果然这个话题不该继续!「妳……为什么……要跟妳学姐亲吻?」任放歌觉得自己应该生气,可是满满的无力感打击得他一点气也生不起来。
叶安安太过理所当然的口吻让他想声讨什么都显得师出无名,他早就知道的,安安不是一般的女人,不过,他现在知道了,他其实也不是一般的男人,因为他现在想知道的只是她对哪一种性别的人比较感兴趣,而非气跳跳地质问她为什么要跟女人接吻。
「她问我好不好奇亲吻的感觉、要不要试试看,我没反对。」
「妳怎么可以这样!我一直以为那是我们的初吻!我们的定情之吻!安安!妳怎么可以在我之前就把亲吻给别人!」
没有人管她在演哪一出,话题继续下去——
「那,妳喜欢吗?」
「没什么太大的感觉。」印象不深,所以不记得当初是什么感觉。
「妳吻过男人吗?」
「没有。

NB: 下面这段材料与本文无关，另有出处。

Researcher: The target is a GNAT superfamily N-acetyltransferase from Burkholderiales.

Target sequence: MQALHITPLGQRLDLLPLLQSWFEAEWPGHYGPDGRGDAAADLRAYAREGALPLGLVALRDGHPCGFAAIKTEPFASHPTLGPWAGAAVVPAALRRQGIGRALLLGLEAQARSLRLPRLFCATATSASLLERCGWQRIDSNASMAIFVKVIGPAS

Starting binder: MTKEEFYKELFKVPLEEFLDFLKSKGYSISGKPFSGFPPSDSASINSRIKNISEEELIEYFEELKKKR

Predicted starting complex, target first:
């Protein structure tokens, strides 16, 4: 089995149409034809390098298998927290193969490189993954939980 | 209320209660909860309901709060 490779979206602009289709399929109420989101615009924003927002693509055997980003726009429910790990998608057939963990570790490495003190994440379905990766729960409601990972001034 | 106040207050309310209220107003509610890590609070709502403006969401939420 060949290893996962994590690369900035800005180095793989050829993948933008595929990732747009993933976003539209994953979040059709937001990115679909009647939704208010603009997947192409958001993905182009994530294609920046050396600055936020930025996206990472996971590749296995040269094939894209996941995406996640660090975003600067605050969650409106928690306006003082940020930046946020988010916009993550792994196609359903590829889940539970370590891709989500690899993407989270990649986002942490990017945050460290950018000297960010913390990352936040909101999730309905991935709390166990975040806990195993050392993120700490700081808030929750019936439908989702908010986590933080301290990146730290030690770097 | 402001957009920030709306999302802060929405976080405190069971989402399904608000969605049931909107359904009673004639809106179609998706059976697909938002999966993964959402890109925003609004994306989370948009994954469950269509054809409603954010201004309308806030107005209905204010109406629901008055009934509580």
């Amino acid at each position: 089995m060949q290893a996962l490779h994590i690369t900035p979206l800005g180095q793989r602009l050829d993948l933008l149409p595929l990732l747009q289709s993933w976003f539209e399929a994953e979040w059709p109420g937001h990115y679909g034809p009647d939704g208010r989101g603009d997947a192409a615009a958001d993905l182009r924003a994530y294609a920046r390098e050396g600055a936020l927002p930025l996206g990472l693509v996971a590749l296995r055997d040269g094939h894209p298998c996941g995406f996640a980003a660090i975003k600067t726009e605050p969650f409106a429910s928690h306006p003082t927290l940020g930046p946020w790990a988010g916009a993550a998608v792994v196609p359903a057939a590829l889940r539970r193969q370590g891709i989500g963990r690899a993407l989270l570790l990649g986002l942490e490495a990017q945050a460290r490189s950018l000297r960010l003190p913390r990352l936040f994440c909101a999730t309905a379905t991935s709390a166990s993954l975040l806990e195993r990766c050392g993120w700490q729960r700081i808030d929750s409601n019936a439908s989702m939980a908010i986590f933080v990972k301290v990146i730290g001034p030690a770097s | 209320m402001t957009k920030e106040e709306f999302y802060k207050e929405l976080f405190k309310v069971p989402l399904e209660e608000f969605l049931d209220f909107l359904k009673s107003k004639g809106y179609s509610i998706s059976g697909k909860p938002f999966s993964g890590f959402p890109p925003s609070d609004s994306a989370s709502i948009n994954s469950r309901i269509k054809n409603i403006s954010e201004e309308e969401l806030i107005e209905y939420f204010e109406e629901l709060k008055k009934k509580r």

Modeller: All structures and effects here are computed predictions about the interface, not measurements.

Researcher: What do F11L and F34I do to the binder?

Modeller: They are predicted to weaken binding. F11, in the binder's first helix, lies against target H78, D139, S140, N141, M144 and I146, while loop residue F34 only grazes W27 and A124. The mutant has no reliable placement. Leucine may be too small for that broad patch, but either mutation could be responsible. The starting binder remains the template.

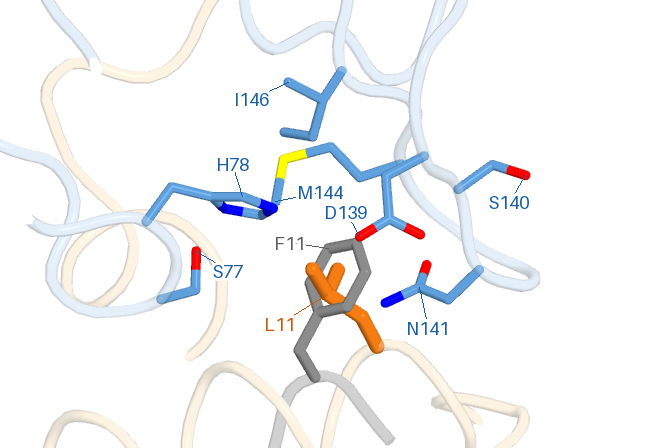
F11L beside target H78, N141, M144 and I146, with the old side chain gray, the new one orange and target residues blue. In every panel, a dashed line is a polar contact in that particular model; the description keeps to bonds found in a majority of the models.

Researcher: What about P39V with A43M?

」还没有男人对她做出这种要求。
「那妳好不好奇跟男人亲吻的感觉?要不要试试看?」
任放歌的表情比司马昭之心还明显,叶安安非常警戒,直觉想逃,下意识要开口说不,可惜这个动作快速的男人已然急呼呼地迫近过来,没让她有任何遁逃机会。
「或许妳会比较喜欢!」
他说完,吻住她。
就在人来人往的街上,在他另一只手还抓着一只正在喷火的华丽女暴龙时,他吻了她。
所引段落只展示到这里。